Experimental research for new materials usable as strong thermal electron emitters

To find new materials usable as strong electron sources, a powdery sample (30–350 mesh) of metal hydride (NaH, LiH, MgH2, CaH2, SrH2, TiH2, ZrH2 or LiAlH4) was deposited on a molybdenum ribbon, and the thermal electron current (J−) emitted from the sample in vacuum was measured as a function of: (1) the sample temperature (T), (2) the pressure (P) of introduced hydrogen, or (3) the time elapsing after a change in T or P. The amount of H2 desorbed from the sample was measured by a mass spectrometer.
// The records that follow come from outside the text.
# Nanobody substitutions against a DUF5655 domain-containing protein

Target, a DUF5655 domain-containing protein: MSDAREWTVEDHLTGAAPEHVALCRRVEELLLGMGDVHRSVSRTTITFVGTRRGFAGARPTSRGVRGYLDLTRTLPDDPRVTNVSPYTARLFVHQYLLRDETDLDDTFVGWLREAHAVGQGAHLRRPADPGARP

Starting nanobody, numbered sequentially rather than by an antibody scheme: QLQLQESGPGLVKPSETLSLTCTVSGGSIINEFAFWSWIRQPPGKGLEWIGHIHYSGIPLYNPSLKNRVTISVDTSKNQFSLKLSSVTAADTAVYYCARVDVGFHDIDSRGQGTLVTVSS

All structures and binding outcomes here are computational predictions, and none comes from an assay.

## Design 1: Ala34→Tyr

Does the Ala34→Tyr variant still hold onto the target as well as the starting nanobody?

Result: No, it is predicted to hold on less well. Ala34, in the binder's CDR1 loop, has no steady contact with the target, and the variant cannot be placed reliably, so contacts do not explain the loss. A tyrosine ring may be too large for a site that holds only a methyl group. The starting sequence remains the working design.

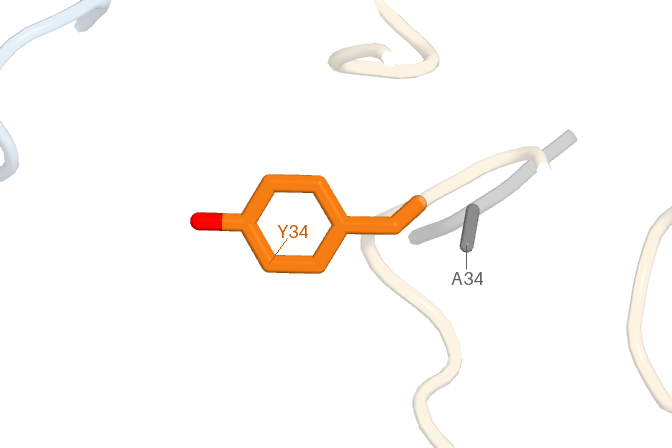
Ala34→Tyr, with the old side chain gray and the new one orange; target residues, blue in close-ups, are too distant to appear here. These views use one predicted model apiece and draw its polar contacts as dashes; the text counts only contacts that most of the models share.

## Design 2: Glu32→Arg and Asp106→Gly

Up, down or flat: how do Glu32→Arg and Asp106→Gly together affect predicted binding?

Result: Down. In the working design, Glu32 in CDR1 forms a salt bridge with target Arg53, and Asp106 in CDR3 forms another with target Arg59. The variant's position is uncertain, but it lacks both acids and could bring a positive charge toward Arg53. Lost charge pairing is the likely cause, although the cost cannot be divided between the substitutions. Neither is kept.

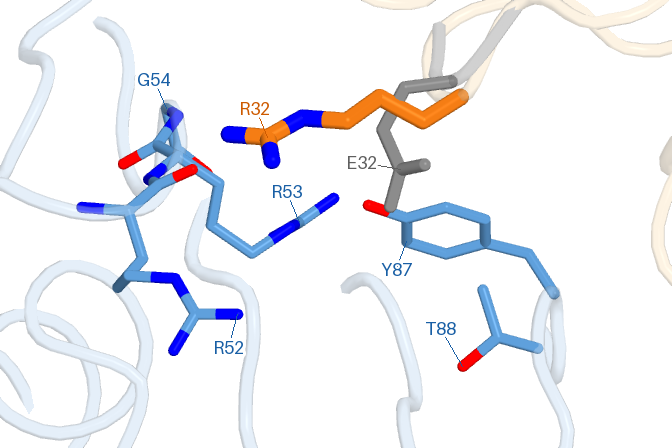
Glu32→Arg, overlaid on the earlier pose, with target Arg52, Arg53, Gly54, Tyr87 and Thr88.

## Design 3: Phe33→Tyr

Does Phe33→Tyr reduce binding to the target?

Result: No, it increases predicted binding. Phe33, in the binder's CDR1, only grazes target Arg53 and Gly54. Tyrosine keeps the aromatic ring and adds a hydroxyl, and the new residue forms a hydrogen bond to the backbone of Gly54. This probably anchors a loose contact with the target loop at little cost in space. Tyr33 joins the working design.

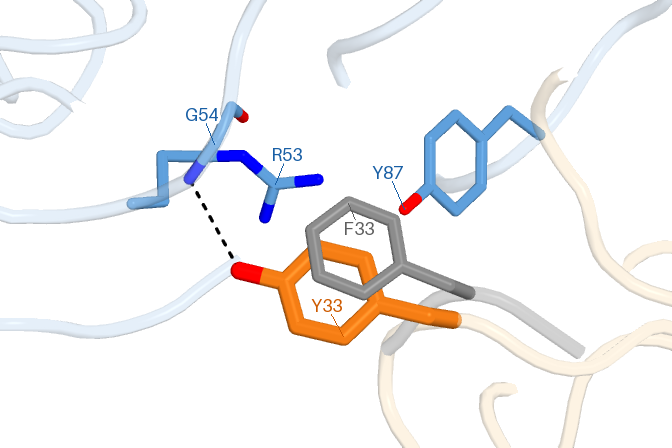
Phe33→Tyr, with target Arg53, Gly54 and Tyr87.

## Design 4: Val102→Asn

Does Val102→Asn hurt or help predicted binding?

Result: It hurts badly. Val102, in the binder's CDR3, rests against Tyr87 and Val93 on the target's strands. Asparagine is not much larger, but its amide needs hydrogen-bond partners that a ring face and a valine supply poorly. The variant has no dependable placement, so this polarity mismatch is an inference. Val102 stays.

Theoretical analysis of the data yields the following results. (1) By ageing of LiH at 705 K for 5 h, for example, J− is increased 103 times, corresponding to a work function change of −0.5 eV. (2) This is due to the formation of active sites (Li) by thermal decomposition of LiH. (3) J− from LiH becomes strongest when the decomposition reaches ∼75%. (4) The sites are destroyed by admission of H2 beyond ∼10–5 Torr, but readily constructed again by stopping the admission. (5) NaH is smallest in work function (ϕ≃2 eV), but thermally too unstable to keep J− constant in time. Finally, (6) CaH2 is high in ϕ (∼5 eV), but best as a thermal electron source material among the eight hydrides because it is stronger (>1 mA cm−2) and more stable (<±5%) in J− and longer in durability (>100 h) against heating up to ∼1000 K.